The response of tropical cyclone intensity to changes in environmental temperature

Abstract

Abstract. Theory indicates that tropical cyclone (TC) intensity should respond to environmental temperature changes near the surface and in the TC outflow layer. While the sensitivity of TC intensity to sea surface temperature is well understood, less is known about the role of upper-level stratification. In this paper, we combine historical data analysis and idealised modelling to explore the extent to which historical low-level warming and upper-level stratification can explain observed trends in the TC intensity distribution. Observations and modelling agree that historical global environmental temperature changes coincide with higher lifetime maximum intensities. Observations suggest the response depends on the TC intensity itself. Hurricane-strength storms have intensified at twice the rate of weaker storms per unit surface and upper-tropospheric warming, and we find faster warming of low-level temperatures in hurricane environments than the tropical mean.
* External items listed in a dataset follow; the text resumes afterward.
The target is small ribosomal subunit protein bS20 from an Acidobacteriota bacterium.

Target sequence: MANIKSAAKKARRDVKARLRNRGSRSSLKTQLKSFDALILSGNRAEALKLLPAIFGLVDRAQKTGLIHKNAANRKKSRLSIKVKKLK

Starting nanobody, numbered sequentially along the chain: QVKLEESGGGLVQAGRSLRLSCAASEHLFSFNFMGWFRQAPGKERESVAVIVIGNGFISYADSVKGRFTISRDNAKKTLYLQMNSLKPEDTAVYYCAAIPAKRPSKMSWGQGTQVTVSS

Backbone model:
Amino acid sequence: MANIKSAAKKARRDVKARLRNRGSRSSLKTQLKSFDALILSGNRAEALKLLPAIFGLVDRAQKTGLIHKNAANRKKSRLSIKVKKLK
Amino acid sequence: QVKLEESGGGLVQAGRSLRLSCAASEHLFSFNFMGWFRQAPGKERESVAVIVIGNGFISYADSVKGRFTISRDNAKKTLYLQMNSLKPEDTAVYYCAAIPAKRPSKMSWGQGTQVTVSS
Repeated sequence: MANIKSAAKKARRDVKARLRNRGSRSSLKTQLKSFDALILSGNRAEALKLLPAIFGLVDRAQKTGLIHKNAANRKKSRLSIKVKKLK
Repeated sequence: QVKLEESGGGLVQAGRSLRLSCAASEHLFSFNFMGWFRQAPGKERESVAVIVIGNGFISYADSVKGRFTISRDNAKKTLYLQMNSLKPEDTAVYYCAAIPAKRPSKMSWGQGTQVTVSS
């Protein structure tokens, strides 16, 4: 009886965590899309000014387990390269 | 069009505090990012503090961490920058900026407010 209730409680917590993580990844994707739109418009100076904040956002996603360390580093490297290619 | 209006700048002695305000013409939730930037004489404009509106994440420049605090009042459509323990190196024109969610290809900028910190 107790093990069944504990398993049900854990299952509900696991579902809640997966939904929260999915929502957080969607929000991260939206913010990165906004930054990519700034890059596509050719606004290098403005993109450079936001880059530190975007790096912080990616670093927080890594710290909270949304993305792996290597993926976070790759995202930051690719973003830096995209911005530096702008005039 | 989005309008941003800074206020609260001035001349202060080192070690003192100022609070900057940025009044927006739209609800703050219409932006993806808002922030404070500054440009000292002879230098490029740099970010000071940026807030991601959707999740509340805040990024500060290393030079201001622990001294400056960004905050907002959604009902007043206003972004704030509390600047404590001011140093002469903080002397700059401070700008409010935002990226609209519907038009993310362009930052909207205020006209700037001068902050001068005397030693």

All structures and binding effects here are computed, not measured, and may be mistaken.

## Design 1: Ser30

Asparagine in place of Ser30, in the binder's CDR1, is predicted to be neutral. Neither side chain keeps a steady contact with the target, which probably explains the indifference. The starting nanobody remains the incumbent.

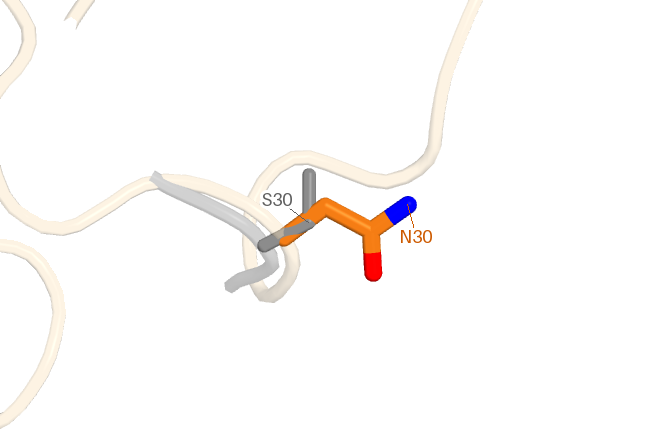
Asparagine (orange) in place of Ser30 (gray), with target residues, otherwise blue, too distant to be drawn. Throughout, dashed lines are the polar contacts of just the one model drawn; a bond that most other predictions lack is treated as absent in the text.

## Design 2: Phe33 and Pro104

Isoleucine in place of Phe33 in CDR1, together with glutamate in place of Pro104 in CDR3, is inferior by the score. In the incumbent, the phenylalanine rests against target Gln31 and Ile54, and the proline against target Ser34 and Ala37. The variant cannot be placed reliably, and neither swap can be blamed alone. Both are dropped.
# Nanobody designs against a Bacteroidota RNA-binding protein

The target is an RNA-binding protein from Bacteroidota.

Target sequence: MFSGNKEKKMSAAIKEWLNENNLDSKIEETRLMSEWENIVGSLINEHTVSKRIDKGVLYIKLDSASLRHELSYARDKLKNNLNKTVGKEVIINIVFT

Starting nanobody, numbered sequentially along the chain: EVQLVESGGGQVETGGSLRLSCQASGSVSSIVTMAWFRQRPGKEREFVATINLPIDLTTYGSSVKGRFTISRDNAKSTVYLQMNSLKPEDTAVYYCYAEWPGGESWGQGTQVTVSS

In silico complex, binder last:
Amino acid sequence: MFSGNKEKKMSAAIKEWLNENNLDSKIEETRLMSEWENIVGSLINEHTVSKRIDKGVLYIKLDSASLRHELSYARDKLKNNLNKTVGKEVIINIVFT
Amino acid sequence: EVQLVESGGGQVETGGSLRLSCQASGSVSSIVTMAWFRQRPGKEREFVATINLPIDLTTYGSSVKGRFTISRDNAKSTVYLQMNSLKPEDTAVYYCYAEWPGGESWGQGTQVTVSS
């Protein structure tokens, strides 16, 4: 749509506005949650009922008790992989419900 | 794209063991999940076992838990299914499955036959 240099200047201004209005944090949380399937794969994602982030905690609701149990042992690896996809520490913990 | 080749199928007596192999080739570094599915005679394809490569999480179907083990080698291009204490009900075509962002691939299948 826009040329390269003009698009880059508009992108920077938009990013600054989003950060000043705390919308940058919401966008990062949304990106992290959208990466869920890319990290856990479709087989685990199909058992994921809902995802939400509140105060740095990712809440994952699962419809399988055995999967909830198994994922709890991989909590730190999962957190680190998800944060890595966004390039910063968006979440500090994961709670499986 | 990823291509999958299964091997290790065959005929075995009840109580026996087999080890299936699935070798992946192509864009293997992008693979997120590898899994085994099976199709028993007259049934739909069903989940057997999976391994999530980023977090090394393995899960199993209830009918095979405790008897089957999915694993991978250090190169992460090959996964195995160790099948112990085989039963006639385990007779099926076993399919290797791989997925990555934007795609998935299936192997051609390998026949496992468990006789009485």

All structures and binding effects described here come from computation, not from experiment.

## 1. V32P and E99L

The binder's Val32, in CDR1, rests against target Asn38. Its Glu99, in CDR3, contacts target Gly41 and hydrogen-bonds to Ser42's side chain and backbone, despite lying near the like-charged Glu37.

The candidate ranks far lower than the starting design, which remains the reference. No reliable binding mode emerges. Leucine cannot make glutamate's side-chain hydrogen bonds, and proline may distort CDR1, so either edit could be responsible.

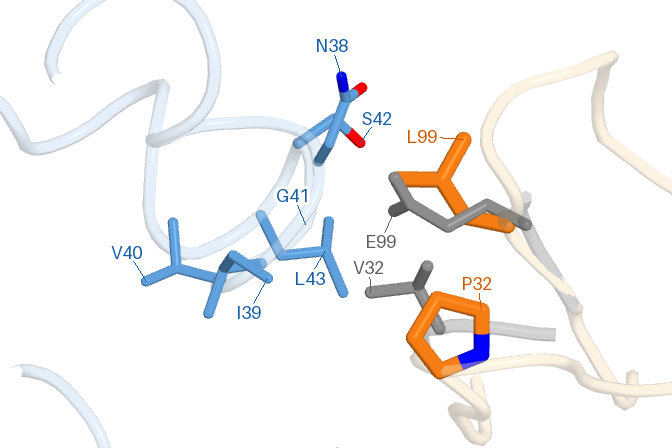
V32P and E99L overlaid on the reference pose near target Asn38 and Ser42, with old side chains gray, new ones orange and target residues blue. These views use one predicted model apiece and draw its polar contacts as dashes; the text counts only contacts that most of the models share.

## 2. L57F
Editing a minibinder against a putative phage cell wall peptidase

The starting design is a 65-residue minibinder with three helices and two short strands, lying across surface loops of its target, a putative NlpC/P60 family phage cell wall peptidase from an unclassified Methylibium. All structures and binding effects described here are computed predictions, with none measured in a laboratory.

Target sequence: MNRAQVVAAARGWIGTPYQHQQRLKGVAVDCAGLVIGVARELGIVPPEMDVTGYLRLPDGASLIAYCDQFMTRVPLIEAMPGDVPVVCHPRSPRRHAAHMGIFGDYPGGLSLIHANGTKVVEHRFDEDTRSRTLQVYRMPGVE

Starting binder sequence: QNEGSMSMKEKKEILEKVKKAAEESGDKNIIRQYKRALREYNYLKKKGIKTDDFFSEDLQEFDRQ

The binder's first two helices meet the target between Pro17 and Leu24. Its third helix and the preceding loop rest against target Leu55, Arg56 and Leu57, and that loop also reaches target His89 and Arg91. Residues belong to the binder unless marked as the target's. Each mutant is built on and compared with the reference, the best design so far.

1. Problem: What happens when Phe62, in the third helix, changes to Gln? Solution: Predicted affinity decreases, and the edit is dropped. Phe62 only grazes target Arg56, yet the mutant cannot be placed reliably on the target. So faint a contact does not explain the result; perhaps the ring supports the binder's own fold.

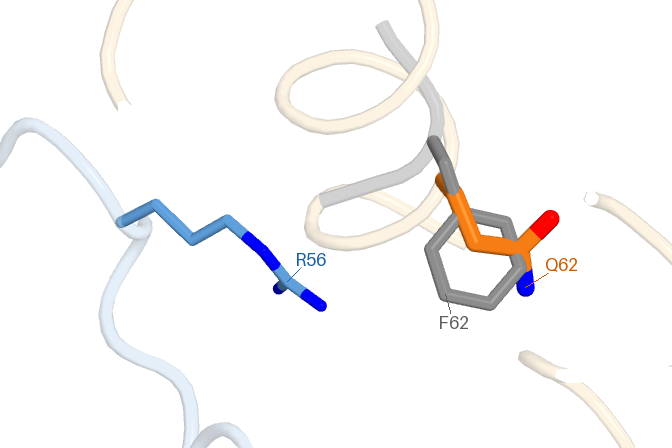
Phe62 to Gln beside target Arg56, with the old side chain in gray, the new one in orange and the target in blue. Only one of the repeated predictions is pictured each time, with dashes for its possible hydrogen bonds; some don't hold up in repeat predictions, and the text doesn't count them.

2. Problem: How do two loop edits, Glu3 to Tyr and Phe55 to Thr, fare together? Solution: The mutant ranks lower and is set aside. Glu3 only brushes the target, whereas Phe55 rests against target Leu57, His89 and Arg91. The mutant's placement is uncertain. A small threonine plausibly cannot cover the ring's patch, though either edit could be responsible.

Idealised simulations respond in the expected sense to various imposed changes in the near-surface temperature and upper-level stratification representing present-day and end-of-century thermal profiles and agree with TCs operating as heat engines. Removing upper-tropospheric warming or stratospheric cooling from end-of-century experiments results in much smaller changes in potential intensity or realised intensity than between present day and the end of the century. A larger proportional change in thermodynamic disequilibrium compared to thermodynamic efficiency in our simulations suggests that disequilibrium, not efficiency, is responsible for much of the intensity increase from present day to the end of the century. The limited change in efficiency is attributable to nearly constant outflow temperature in the simulated TCs among the experiments. Observed sensitivities are generally larger than modelled sensitivities, suggesting that observed TC intensity change responds to a combination of the temperature change and other environmental factors.